Stored items
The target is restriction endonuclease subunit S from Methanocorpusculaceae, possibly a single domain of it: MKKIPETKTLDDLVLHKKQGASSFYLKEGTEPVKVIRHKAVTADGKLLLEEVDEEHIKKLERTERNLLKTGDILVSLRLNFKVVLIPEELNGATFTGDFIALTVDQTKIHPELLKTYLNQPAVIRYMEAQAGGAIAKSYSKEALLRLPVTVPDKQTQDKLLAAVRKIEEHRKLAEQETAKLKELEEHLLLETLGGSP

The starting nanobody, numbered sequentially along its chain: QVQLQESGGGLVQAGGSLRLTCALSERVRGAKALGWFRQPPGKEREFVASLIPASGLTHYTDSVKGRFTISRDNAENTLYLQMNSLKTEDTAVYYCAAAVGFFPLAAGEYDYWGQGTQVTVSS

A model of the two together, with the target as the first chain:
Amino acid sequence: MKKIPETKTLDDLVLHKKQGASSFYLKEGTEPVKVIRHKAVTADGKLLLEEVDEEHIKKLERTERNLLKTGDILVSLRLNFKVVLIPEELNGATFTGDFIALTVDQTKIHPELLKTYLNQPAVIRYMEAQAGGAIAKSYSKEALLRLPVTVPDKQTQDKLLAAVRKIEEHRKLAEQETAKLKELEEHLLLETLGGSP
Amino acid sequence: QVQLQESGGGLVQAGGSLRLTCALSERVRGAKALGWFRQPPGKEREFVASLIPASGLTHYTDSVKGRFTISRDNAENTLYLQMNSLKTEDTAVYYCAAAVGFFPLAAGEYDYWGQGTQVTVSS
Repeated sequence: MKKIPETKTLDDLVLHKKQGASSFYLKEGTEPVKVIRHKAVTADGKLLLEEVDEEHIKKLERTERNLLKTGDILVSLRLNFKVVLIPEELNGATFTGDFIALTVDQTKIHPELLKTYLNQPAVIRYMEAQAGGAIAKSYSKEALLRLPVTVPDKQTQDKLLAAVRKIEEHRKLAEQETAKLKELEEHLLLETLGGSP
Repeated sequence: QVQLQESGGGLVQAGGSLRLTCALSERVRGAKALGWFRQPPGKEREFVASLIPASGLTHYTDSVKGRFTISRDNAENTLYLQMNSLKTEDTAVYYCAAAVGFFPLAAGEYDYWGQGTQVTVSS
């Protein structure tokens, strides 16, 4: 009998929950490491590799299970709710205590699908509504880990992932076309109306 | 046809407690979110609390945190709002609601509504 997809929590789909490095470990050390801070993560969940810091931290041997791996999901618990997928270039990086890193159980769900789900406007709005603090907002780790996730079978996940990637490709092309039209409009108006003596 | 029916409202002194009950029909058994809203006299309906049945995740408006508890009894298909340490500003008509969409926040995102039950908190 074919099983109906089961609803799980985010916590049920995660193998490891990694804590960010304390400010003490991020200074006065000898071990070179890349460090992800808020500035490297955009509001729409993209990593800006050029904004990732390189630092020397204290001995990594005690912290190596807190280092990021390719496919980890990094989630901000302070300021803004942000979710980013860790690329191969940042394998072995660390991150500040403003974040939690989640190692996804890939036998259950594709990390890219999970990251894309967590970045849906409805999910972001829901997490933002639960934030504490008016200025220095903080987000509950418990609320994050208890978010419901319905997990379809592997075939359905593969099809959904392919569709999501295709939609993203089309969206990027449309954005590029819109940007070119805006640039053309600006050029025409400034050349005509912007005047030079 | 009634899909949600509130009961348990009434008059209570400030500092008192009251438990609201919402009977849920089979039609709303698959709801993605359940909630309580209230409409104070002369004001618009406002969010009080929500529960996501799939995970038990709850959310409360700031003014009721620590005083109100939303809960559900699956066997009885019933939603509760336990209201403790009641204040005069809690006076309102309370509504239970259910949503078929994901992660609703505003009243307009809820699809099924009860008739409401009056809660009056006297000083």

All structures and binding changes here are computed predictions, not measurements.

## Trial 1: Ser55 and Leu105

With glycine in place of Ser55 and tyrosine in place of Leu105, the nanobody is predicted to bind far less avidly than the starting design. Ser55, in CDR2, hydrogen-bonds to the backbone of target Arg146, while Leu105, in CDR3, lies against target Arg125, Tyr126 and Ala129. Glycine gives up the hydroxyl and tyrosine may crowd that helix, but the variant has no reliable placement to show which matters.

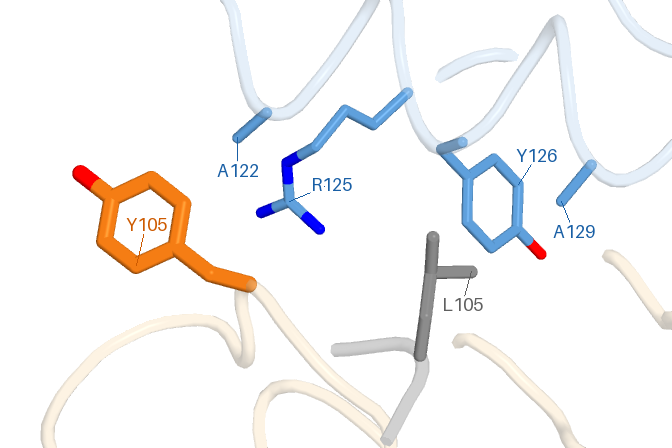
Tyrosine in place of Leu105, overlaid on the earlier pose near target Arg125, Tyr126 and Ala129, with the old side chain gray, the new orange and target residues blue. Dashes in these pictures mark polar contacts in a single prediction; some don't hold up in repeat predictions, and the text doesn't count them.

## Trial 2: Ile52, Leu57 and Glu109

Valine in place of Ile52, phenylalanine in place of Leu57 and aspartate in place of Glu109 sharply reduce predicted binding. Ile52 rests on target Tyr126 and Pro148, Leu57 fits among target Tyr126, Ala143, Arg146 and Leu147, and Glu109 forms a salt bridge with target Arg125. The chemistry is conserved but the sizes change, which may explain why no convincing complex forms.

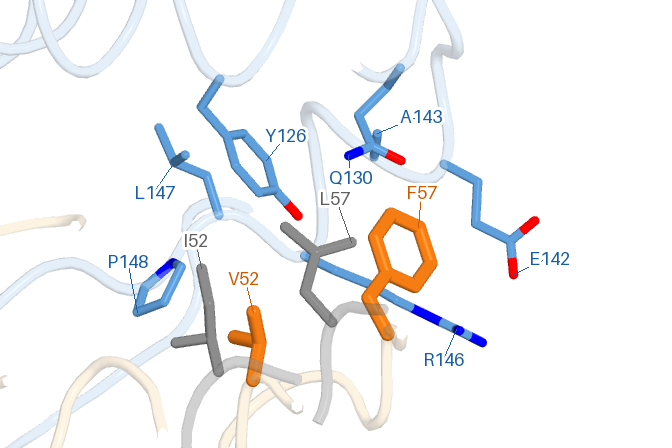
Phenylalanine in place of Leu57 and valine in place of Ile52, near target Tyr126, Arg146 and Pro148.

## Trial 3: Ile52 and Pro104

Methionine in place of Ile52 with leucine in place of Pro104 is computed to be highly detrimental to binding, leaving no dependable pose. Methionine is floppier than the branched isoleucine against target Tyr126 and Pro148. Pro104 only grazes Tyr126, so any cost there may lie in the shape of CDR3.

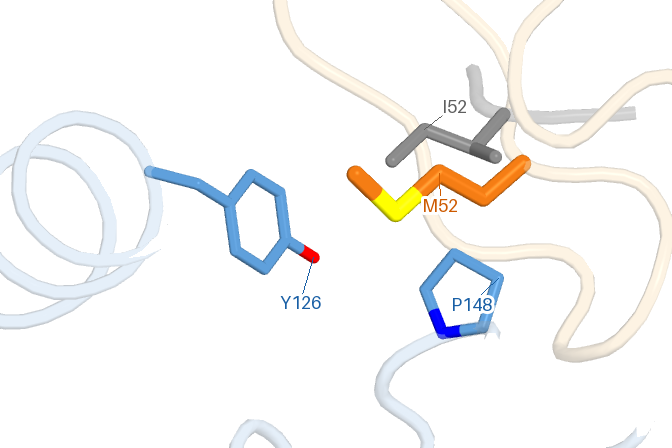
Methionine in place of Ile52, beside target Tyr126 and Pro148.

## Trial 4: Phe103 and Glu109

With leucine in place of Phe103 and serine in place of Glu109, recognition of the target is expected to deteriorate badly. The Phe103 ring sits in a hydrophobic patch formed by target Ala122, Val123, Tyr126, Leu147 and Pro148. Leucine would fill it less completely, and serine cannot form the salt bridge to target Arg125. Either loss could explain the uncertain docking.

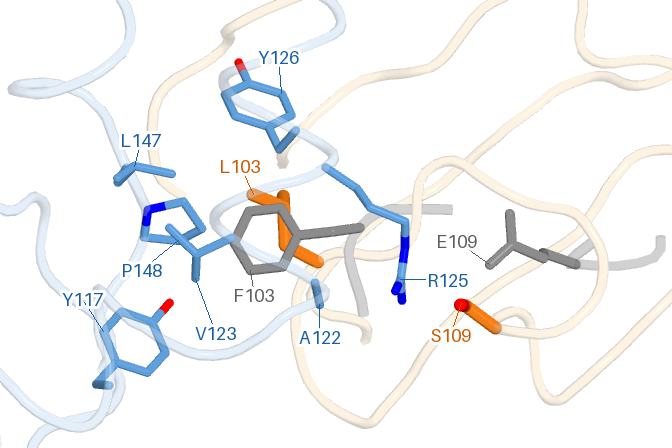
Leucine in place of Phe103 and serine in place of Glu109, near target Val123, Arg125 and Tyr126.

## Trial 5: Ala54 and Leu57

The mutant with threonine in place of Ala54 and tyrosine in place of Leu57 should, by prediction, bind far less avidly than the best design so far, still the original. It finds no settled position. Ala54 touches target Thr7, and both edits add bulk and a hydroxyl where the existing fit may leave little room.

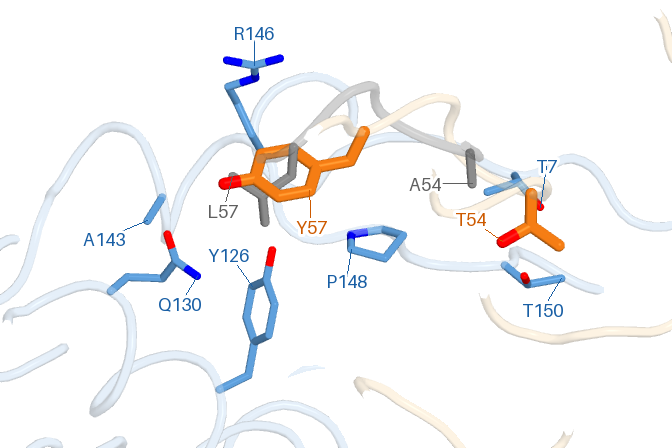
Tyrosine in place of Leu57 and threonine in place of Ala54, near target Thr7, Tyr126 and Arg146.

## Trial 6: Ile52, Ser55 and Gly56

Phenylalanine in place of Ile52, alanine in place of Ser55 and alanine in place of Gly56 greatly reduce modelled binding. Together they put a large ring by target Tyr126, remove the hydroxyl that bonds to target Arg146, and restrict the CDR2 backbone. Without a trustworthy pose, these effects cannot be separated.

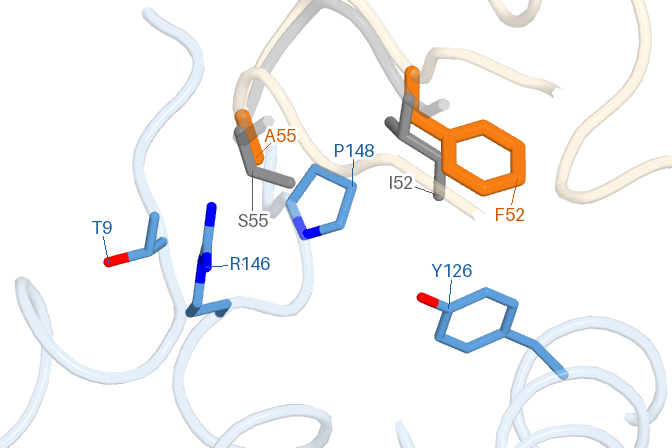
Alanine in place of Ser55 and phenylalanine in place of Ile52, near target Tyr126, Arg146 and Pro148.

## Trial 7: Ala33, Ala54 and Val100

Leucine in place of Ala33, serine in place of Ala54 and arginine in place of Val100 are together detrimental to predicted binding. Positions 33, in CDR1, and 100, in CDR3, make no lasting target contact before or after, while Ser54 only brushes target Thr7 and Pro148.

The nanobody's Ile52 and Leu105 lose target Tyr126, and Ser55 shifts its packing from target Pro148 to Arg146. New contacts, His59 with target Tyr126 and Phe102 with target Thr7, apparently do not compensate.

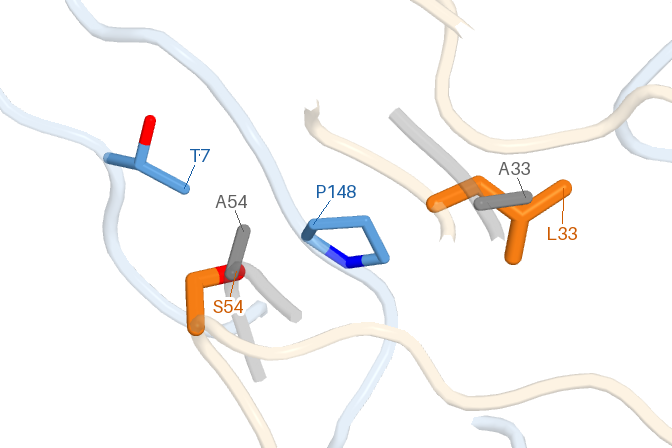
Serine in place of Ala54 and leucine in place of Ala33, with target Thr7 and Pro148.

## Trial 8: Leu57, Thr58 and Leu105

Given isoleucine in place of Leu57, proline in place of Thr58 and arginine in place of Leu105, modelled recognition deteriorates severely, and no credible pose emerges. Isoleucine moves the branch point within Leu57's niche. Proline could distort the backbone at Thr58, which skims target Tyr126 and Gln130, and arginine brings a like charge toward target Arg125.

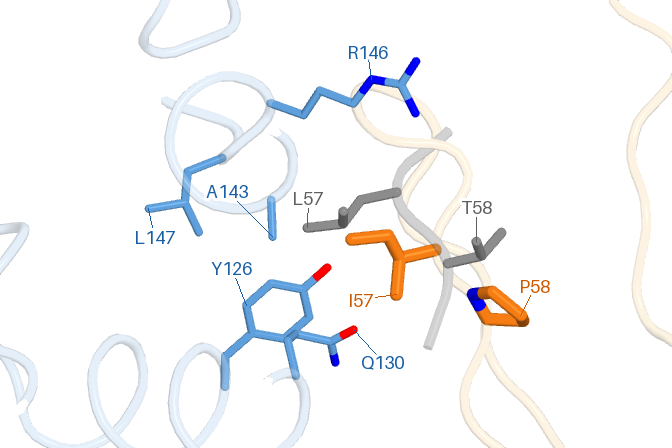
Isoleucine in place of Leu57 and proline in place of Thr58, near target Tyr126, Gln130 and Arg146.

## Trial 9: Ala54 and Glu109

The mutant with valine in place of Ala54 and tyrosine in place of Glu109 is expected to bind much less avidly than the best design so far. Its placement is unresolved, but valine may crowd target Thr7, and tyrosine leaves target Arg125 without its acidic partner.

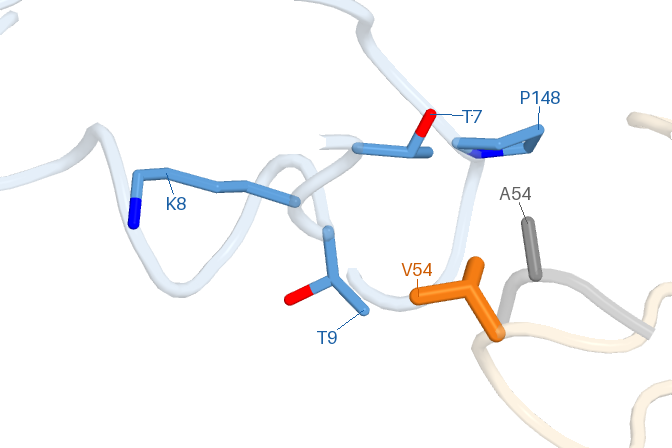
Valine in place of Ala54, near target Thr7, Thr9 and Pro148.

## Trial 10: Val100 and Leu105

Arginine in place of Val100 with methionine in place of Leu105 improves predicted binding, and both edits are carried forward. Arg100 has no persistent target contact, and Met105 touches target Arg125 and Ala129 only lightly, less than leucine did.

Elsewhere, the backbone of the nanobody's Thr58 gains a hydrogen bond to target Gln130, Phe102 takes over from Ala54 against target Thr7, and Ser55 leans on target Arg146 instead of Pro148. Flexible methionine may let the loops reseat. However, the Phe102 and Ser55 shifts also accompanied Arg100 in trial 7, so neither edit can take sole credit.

--

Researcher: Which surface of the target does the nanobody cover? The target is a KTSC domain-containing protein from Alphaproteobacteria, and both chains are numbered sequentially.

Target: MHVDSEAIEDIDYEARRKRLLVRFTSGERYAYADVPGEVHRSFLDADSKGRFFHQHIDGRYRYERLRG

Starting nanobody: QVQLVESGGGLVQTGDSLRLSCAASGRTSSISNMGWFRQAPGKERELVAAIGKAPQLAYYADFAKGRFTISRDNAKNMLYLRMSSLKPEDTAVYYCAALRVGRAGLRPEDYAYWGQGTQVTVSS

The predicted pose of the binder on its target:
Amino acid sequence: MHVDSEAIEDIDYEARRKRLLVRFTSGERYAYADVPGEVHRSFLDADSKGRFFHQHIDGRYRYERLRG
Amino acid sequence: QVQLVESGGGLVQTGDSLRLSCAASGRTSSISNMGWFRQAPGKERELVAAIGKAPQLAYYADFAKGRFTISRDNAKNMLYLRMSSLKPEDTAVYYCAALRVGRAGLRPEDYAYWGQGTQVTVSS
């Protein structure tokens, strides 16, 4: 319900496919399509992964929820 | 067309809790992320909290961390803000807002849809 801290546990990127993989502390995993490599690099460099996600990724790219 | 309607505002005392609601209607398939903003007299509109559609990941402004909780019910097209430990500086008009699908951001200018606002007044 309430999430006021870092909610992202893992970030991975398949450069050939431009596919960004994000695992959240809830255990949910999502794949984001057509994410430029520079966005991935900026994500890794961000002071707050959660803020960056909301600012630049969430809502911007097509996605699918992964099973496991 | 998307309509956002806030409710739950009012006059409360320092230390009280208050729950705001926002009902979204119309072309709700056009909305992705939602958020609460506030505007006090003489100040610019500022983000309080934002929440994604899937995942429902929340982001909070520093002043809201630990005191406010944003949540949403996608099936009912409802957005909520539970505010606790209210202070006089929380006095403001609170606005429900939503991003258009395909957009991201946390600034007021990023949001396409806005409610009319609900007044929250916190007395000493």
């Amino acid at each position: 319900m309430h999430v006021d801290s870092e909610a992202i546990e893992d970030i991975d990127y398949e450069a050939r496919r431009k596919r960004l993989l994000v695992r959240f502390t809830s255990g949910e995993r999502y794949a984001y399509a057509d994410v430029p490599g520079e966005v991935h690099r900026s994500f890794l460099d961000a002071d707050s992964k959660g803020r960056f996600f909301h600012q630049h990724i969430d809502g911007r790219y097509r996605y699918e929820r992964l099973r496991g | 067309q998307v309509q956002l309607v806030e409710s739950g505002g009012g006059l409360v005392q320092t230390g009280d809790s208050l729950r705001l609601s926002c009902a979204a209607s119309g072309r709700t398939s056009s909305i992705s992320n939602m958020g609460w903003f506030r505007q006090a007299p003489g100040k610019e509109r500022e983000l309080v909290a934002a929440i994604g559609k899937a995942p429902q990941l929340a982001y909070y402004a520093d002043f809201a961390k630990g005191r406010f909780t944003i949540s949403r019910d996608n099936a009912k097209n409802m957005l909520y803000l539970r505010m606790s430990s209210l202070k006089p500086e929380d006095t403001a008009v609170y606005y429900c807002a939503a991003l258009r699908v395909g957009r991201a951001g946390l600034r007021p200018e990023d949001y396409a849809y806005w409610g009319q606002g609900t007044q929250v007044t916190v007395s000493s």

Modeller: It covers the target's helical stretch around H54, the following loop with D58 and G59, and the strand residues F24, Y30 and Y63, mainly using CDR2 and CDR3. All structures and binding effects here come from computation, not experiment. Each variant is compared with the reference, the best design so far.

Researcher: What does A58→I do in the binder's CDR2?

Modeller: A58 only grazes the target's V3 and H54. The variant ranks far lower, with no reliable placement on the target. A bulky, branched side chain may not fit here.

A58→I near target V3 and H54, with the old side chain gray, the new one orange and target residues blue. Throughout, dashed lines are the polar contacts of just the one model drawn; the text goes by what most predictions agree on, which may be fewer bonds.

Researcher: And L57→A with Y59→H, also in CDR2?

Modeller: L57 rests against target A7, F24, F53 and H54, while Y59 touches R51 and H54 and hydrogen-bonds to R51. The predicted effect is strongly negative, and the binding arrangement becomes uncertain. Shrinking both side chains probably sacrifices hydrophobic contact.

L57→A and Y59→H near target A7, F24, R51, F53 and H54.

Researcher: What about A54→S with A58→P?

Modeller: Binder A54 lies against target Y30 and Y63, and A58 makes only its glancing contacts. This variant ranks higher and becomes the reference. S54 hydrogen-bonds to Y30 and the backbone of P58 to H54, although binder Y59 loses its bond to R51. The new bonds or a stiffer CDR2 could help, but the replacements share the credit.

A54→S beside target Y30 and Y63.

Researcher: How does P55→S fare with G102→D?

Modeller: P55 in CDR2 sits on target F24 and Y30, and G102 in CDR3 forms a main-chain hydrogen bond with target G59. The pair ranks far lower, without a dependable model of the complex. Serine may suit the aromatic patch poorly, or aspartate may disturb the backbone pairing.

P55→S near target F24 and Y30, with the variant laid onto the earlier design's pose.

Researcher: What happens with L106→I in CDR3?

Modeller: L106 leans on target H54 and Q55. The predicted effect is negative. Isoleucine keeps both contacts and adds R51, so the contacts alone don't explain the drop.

Task directions:
Would you give again, exactly, the lines in the data above that run from the line containing "## Trial 5: Ala54 and Leu57" to the line containing "## Trial 7: Ala33, Ala54 and Val100"? Include both ends and no pictures.

Task solution:
## Trial 5: Ala54 and Leu57

The mutant with threonine in place of Ala54 and tyrosine in place of Leu57 should, by prediction, bind far less avidly than the best design so far, still the original. It finds no settled position. Ala54 touches target Thr7, and both edits add bulk and a hydroxyl where the existing fit may leave little room.

Tyrosine in place of Leu57 and threonine in place of Ala54, near target Thr7, Tyr126 and Arg146.

## Trial 6: Ile52, Ser55 and Gly56

Phenylalanine in place of Ile52, alanine in place of Ser55 and alanine in place of Gly56 greatly reduce modelled binding. Together they put a large ring by target Tyr126, remove the hydroxyl that bonds to target Arg146, and restrict the CDR2 backbone. Without a trustworthy pose, these effects cannot be separated.

Alanine in place of Ser55 and phenylalanine in place of Ile52, near target Tyr126, Arg146 and Pro148.

## Trial 7: Ala33, Ala54 and Val100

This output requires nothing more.